TH-Studienassistentin Melina Zaglacher gewann mit einer Kollegin bei einem Ideenwettbewerb Mittel für das Vorhaben. Eine Studie soll eine Datengrundlage erheben, ein praktikables Schulungskonzept für Pflegeberater erarbeiten und eine Koordinationsstelle einrichten.
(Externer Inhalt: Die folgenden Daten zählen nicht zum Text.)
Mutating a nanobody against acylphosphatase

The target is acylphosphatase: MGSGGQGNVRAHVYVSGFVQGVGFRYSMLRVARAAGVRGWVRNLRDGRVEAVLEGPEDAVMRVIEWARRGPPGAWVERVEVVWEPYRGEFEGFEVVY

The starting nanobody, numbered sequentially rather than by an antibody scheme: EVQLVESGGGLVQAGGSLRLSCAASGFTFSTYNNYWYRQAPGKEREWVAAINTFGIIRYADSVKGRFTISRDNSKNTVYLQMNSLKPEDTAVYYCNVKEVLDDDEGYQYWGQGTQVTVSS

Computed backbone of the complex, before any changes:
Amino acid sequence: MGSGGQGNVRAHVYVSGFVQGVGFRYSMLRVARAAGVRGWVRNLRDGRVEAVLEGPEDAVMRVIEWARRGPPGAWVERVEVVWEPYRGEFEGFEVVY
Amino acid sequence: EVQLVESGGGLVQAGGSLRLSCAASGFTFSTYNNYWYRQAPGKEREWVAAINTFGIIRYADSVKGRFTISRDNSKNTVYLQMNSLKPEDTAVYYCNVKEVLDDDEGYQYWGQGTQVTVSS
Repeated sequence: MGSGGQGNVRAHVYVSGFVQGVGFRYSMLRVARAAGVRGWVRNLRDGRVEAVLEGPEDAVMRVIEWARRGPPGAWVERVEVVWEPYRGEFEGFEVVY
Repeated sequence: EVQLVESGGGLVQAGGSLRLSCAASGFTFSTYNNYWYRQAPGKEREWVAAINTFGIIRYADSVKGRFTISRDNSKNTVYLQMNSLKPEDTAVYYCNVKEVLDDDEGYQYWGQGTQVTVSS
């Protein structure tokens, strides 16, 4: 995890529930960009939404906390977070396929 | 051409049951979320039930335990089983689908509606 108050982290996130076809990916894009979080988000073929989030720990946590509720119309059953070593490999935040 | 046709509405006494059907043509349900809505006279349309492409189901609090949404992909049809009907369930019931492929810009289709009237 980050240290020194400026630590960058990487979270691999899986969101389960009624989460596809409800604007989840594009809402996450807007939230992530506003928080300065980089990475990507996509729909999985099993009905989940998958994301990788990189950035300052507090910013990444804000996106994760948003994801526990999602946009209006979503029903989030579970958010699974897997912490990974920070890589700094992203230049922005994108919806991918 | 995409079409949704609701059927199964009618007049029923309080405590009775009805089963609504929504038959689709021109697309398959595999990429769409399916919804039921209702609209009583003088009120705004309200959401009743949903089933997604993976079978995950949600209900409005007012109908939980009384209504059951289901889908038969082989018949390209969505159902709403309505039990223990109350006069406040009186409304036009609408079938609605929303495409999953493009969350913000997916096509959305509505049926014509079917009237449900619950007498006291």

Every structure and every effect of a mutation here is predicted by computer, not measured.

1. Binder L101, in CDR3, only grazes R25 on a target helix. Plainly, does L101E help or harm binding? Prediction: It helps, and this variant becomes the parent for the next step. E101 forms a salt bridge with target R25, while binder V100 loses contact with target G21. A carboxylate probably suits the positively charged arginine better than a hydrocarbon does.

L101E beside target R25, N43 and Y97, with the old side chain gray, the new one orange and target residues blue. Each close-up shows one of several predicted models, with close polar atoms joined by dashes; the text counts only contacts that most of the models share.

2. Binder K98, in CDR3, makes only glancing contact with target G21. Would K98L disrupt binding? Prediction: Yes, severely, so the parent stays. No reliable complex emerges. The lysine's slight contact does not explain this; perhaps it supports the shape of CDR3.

„Wir möchten mit Angehörigen und Pflegebedürftigen ein individuelles Versorgungsnetzwerk aufbauen, das Angehörige entlastet und greift, wenn die Pflegeperson ausfällt“, erklärt Christina Heldt, wissenschaftliche Mitarbeiterin. Das Projekt ist in der Pilotierungsphase. Schulungen und Beratungen stehen bevor. „Es muss praxistauglich und akzeptiert sein“, betont Stefanie Skudlik, Koordinatorin des Forschungsschwerpunkts „Participate“ zu Projekten der Pflegebedürftigkeit.
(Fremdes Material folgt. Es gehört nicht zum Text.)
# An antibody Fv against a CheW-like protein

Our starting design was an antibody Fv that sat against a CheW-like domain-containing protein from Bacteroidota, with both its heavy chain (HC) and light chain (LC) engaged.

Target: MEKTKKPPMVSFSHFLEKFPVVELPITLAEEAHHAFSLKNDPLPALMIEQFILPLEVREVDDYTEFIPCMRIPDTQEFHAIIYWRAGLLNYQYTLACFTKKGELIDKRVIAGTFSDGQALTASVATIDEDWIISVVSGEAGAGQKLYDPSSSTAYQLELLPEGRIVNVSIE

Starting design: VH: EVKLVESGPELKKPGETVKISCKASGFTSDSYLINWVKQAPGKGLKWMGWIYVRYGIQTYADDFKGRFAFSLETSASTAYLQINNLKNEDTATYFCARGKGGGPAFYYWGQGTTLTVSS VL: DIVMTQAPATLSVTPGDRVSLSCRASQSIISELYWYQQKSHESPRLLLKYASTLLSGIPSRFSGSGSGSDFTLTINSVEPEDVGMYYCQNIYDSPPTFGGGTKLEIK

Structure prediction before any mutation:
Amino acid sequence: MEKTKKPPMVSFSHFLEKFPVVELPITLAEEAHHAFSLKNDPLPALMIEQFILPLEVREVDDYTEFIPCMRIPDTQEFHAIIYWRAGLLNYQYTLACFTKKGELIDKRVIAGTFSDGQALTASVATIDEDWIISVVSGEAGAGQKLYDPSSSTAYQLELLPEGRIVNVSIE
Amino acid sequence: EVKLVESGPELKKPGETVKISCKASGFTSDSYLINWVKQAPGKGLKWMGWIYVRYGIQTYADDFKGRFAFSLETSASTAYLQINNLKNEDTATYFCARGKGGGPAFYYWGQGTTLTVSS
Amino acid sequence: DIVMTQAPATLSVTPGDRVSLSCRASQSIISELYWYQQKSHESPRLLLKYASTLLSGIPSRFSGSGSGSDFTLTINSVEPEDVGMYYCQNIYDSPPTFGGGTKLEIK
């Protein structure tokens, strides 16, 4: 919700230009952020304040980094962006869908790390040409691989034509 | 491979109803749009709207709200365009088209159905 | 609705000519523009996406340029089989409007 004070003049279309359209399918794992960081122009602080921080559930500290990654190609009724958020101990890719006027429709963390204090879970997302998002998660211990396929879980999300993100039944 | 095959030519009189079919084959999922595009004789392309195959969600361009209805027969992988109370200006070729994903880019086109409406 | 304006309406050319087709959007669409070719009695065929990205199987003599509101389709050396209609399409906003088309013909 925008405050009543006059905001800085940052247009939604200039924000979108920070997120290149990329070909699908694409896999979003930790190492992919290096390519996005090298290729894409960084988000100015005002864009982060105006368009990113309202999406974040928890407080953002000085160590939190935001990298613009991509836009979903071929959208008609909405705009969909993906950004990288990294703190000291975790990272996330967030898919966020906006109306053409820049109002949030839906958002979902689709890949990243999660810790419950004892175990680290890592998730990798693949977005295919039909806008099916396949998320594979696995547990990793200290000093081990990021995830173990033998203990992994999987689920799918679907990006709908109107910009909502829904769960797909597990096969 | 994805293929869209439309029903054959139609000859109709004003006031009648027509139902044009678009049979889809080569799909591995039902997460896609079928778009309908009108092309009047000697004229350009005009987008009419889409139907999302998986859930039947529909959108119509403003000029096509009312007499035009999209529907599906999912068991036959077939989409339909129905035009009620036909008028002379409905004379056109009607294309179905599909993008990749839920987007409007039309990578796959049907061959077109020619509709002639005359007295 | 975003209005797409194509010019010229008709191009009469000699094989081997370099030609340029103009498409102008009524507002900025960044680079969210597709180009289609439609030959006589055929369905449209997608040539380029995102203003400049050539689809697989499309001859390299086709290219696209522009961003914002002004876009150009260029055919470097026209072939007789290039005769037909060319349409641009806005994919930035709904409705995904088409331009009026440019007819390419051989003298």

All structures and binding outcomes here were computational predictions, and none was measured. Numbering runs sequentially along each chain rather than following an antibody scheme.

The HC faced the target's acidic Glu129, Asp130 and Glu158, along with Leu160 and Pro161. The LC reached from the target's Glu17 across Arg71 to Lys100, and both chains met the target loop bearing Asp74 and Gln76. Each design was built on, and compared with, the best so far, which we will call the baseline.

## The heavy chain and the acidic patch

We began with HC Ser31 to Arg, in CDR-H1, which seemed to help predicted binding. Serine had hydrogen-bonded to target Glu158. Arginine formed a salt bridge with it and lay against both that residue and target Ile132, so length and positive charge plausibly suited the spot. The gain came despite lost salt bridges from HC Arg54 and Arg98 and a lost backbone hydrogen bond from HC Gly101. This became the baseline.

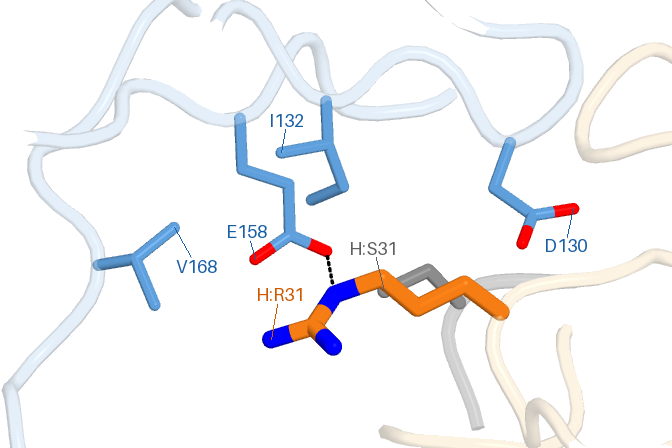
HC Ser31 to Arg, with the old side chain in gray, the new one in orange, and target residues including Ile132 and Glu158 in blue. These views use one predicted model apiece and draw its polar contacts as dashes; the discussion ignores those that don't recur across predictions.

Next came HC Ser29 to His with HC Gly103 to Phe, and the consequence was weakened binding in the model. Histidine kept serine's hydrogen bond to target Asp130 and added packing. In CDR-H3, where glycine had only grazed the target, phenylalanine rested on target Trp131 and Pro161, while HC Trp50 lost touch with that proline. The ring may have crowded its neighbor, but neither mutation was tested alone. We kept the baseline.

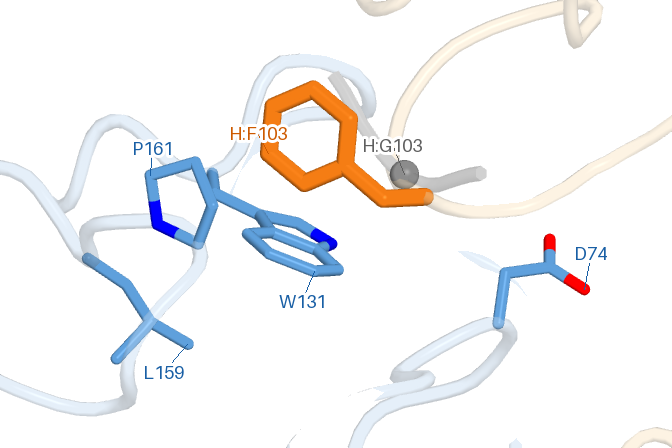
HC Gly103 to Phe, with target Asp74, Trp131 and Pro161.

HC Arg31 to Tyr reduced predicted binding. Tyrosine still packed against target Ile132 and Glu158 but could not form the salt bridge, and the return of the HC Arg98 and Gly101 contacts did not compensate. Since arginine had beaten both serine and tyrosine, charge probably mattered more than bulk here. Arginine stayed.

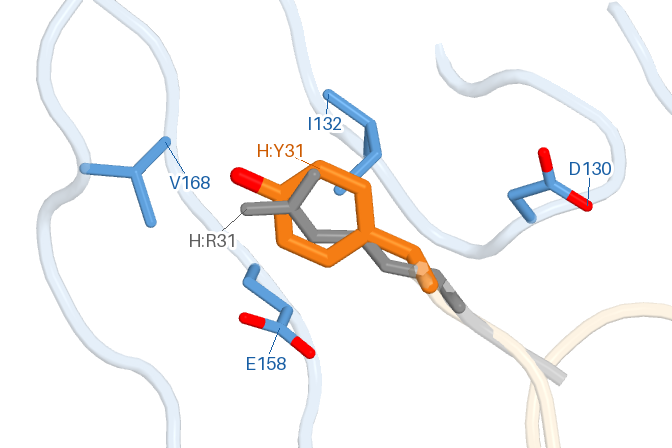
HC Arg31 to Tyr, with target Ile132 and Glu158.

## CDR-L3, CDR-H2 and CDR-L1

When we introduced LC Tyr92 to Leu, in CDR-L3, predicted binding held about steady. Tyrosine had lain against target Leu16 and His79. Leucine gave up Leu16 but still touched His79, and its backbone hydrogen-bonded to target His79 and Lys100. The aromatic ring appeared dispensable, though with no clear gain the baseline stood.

Das ist die größte Herausforderung. „Viele schieben das Thema Pflege auf, als sei es ein Stigma“, weiß Lüftl. Zudem ist Pflege durch Angehörige in vielen Familien ein ungeschriebenes Gesetz. Dann ist es undenkbar, „Fremde“ um Unterstützung zu bitten. „Da lastet viel auf den Schultern pflegender Angehöriger“, so die Professorin. Die Aufgabe ist es, Zugang zu Betroffenen zu finden. Man muss aktiv auf die Menschen zugehen, braucht einen Türöffner.
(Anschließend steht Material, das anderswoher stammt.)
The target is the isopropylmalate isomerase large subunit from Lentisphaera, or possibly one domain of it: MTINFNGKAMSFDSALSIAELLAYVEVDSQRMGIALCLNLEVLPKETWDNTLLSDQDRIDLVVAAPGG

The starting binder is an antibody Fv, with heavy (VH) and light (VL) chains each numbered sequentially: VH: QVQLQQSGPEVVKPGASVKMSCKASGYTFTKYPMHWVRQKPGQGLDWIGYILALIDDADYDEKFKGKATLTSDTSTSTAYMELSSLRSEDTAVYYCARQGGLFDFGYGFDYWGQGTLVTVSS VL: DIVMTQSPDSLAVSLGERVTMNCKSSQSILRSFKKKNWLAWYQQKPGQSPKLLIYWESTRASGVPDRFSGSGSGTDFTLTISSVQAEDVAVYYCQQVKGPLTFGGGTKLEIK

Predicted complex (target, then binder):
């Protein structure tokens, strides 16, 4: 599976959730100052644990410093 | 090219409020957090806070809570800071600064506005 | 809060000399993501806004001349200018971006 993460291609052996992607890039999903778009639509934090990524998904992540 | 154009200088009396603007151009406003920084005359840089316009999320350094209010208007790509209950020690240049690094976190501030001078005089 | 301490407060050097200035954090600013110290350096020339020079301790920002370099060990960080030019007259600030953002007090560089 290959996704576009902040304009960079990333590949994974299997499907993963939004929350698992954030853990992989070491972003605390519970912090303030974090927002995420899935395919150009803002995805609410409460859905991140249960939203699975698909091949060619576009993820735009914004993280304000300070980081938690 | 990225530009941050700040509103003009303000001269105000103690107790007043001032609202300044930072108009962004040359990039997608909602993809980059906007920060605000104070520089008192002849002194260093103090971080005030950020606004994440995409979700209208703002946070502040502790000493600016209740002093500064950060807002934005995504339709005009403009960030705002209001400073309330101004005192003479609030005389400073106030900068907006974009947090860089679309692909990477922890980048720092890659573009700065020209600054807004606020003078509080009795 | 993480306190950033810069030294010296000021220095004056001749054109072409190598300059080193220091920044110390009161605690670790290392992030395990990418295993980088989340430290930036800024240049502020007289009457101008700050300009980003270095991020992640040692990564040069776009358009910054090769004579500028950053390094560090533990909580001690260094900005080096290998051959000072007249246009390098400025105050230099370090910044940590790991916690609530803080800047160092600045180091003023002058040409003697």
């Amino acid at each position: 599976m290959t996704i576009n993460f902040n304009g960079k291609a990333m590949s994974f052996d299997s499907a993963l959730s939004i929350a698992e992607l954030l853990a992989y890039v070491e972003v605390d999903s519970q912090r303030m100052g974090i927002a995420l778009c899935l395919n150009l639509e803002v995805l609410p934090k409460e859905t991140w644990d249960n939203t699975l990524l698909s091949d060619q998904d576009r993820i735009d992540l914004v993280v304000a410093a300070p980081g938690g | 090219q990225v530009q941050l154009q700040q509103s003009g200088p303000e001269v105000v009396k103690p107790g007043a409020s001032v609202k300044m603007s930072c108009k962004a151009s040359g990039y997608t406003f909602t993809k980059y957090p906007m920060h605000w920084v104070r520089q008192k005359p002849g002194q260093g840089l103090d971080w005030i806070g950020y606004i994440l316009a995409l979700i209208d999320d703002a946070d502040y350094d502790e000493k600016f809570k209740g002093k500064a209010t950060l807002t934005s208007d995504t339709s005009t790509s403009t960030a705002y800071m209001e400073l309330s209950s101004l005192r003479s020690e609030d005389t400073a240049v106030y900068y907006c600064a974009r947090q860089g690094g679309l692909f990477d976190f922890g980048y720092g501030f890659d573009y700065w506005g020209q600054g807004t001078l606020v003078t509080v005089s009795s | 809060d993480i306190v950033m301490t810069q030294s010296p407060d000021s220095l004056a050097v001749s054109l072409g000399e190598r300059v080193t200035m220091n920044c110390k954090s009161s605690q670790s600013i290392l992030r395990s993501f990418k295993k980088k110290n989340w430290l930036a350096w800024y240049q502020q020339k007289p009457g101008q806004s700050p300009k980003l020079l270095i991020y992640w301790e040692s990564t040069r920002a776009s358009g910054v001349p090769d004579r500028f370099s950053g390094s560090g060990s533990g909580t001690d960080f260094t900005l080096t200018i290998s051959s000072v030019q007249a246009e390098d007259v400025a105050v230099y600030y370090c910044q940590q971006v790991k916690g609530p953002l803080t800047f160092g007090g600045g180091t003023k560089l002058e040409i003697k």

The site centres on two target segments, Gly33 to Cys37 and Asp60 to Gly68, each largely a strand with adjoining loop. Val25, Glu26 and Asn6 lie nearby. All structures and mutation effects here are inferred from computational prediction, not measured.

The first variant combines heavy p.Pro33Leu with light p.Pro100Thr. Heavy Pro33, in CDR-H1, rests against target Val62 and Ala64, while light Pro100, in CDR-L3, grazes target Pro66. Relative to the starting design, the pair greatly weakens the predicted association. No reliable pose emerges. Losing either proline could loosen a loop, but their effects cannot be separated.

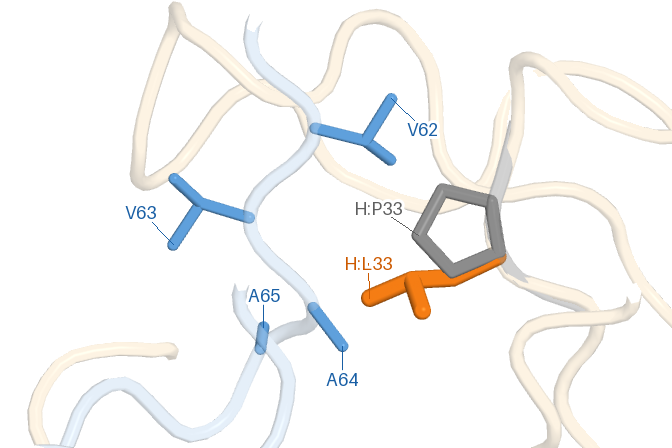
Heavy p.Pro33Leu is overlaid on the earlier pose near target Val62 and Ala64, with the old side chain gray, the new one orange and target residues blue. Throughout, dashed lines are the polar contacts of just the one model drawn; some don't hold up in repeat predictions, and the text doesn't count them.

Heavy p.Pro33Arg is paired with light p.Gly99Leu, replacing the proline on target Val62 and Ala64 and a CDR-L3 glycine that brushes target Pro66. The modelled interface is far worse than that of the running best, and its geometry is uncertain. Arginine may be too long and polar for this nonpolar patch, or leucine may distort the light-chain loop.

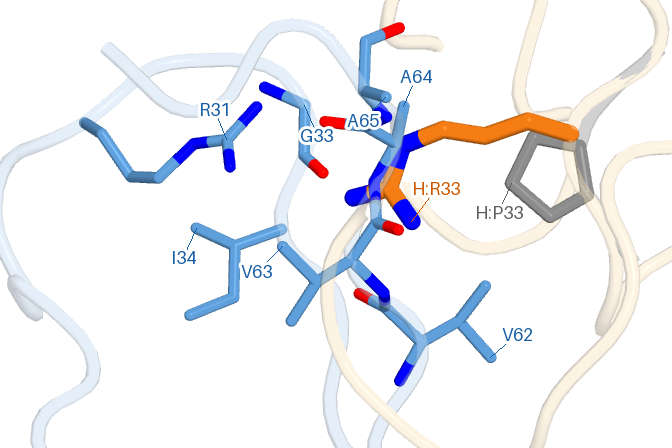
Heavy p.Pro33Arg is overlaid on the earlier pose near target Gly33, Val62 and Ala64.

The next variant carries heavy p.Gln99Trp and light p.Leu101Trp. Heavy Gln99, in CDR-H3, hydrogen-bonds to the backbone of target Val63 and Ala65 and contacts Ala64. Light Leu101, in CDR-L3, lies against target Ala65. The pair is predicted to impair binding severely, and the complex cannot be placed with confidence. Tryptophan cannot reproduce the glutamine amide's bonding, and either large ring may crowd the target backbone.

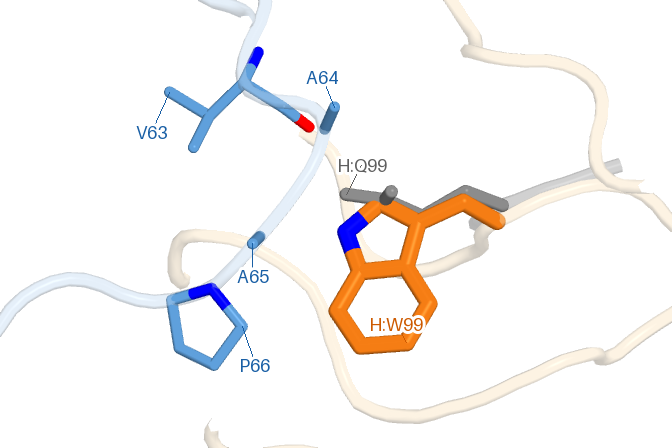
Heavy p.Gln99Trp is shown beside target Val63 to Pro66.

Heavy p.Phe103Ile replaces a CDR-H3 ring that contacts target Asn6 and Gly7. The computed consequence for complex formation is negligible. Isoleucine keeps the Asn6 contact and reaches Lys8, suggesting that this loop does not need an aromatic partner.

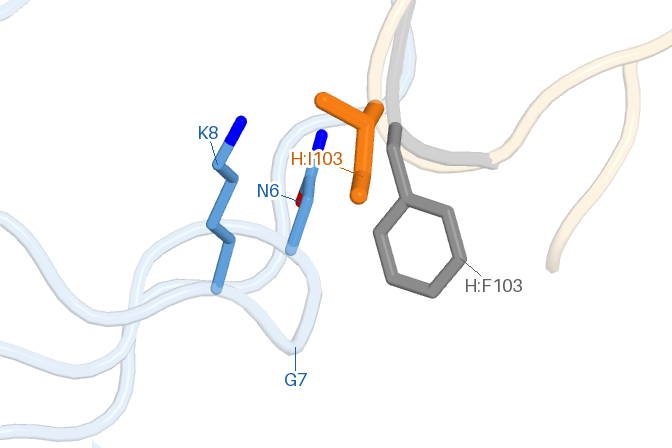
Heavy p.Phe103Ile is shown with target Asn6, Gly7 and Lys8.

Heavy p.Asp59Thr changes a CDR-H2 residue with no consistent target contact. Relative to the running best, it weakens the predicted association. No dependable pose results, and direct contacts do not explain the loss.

Daher sind die Modellregionen wichtig, um in sozialen Strukturen arbeiten zu können. Pflegeberater und die Community Health Nurse wollen etwa über lokale Veranstaltungen wie Seniorennachmittage Präsenz zeigen. Interessierte werden in persönlichen Gesprächen angeleitet, ihr Pflege-Hilfe-Netzwerk aufzubauen. „Jede Situation muss individuell erfasst werden“, so Kreilinger.

Das persönliche Pflege-Netzwerk kann Familienmitglieder, Freunde, Ehrenamtliche oder professionelle Pflegende umfassen. Eine neue Pflegesituation muss sich langsam und behutsam entwickeln.

Modellregionen
ausgewählt

Als Modellregionen wurden Schechen (ländlich) und die Lessingstraße (städtisch) ausgewählt. Die Ergebnisse sollen dem gesamten Landkreis nützen. „Im Gegensatz zur Stadt Rosenheim können wir nicht direkt eingreifen, sondern unsere landkreiseigenen Gemeinden nur beraten“, erklärt Matthias Serwach, Leiter des Sachgebiets soziale Angelegenheiten im Landratsamt. Neben der Unterstützung Pflegender in der Region hoffen die Projektverantwortlichen, ein neues gesellschaftliches Bewusstsein anzustoßen.